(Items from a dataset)
▼▼▼

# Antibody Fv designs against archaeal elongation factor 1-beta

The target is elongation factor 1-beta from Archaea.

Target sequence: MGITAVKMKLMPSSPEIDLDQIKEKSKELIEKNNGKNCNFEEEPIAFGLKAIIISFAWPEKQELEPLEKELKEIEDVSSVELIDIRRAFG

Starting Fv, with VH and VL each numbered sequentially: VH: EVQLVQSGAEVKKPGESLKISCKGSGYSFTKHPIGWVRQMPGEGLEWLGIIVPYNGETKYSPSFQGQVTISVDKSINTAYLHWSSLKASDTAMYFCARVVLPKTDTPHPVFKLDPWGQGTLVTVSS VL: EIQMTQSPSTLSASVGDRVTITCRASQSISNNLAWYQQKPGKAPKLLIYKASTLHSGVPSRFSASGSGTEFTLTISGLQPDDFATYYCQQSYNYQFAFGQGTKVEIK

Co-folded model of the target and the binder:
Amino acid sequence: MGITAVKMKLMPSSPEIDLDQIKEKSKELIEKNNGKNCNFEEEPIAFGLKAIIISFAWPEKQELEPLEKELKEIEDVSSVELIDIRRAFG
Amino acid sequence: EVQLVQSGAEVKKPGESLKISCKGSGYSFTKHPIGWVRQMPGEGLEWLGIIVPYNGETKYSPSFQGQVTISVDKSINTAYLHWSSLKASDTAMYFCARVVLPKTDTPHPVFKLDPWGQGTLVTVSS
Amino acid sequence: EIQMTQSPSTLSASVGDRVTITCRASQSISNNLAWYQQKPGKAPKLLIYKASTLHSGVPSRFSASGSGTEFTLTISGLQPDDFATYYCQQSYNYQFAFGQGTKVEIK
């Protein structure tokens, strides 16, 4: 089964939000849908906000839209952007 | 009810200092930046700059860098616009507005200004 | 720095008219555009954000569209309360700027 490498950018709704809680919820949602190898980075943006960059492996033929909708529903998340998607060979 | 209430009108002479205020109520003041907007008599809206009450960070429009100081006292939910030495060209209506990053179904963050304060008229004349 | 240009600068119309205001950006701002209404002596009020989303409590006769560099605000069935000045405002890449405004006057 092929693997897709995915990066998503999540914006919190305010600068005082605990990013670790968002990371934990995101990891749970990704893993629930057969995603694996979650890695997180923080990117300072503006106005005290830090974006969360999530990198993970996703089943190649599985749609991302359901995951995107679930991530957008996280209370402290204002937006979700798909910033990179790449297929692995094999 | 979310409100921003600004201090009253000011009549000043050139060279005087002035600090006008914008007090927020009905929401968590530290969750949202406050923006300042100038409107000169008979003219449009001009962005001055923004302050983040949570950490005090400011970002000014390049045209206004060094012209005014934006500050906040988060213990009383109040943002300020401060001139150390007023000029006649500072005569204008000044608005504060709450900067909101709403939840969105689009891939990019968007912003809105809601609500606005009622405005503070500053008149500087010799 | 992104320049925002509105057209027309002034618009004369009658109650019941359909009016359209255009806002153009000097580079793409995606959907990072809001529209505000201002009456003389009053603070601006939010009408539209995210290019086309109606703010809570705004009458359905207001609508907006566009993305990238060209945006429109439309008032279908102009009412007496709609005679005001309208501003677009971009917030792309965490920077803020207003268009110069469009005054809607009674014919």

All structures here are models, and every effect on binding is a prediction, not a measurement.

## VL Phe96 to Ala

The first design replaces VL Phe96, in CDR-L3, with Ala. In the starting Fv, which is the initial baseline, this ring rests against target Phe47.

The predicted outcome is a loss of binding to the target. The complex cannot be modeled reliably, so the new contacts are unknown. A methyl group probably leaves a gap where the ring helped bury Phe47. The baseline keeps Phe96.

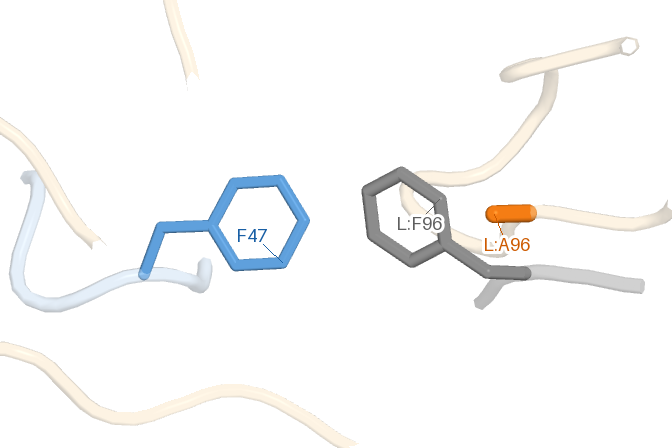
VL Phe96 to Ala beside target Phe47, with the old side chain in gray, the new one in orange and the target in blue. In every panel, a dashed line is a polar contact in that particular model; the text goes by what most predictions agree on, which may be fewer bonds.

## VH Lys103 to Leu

▲▲▲

Your assignment: Using the data above, copy each line that contains "against".

Response to this task:
# Antibody Fv designs against archaeal elongation factor 1-beta
The first design replaces VL Phe96, in CDR-L3, with Ala. In the starting Fv, which is the initial baseline, this ring rests against target Phe47.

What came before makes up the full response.